→ Required work: Take every line of the material below that includes the string "near" and copy it out.

→ Study material:
§
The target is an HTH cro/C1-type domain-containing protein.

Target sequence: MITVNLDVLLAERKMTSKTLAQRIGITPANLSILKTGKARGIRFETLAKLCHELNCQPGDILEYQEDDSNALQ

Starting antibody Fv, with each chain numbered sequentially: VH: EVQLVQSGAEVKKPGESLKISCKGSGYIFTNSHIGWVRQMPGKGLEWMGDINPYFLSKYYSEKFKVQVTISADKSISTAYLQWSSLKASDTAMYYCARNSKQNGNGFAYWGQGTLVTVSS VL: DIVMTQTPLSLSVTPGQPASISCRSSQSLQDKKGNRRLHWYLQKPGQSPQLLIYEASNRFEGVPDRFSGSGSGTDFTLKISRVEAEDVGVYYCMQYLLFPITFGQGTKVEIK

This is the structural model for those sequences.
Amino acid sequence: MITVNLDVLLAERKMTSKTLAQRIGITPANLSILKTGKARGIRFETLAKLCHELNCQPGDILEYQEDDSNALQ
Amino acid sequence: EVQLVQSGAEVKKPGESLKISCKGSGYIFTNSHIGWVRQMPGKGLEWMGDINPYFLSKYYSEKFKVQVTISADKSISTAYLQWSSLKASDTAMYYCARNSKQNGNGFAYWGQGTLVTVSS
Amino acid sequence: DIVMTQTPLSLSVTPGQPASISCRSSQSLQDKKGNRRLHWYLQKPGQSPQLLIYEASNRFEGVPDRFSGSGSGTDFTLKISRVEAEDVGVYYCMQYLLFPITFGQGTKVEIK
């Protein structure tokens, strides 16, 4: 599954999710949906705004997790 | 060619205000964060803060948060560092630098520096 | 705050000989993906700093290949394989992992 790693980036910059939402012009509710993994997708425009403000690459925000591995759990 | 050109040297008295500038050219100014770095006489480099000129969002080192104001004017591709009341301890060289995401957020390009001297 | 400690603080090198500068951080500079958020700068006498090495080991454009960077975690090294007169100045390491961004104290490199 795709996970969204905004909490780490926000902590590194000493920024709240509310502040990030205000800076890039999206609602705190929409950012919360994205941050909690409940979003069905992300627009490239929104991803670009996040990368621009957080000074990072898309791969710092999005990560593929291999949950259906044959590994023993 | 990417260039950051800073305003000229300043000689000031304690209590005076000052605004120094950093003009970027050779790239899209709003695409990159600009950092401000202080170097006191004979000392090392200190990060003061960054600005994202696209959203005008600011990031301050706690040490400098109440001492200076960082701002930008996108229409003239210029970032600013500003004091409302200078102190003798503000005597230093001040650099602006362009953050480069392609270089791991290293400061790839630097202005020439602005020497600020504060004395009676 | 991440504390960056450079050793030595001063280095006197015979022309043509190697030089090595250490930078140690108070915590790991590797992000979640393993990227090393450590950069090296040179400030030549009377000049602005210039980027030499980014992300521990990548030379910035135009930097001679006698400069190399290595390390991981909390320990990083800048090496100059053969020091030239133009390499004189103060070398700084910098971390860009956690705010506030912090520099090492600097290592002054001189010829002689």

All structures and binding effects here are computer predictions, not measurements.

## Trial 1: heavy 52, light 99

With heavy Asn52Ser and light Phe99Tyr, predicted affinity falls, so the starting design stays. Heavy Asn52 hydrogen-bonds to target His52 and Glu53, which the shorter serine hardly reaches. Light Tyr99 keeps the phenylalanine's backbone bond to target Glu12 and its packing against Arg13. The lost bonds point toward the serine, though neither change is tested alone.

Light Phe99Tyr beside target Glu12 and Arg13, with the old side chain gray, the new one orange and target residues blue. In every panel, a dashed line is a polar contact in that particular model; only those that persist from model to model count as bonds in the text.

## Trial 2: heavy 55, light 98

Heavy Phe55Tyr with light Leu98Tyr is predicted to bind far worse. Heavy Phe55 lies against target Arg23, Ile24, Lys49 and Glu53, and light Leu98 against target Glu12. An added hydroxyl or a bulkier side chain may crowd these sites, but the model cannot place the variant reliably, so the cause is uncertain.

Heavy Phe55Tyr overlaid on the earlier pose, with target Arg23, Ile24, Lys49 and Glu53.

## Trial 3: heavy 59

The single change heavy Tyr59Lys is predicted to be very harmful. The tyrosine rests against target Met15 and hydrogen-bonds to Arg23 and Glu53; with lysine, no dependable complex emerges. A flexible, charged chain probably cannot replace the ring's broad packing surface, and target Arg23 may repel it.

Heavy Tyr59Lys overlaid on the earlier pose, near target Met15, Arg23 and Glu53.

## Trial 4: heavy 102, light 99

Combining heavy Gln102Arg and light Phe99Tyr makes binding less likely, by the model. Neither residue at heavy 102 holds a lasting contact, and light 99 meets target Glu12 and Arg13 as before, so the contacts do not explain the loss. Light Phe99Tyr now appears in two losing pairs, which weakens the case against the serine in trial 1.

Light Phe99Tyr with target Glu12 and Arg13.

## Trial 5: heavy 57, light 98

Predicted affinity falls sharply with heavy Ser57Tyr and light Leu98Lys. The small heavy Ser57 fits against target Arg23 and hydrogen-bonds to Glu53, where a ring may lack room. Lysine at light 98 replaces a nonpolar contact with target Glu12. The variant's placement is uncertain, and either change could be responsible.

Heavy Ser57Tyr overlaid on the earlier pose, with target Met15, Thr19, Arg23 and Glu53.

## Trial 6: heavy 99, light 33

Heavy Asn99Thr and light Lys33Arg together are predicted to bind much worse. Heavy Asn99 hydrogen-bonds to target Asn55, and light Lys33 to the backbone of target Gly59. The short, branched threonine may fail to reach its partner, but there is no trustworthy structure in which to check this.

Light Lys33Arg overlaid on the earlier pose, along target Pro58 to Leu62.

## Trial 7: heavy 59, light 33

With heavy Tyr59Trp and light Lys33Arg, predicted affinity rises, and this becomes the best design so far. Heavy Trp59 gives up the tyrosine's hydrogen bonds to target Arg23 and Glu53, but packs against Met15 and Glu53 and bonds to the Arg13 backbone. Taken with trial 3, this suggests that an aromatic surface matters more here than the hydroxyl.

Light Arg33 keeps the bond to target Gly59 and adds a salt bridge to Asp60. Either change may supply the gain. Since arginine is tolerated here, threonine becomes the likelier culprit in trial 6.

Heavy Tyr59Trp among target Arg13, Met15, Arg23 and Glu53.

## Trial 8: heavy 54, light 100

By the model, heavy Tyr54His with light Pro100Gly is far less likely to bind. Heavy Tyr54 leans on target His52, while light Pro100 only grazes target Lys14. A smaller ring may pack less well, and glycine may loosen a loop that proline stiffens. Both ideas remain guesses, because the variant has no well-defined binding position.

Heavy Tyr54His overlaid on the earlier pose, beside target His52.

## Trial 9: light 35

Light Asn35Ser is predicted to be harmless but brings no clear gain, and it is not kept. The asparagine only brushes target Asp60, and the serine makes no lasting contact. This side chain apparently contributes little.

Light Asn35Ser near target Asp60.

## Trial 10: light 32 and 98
§
→ Written response:
Heavy Tyr59Lys overlaid on the earlier pose, near target Met15, Arg23 and Glu53.
Light Asn35Ser near target Asp60.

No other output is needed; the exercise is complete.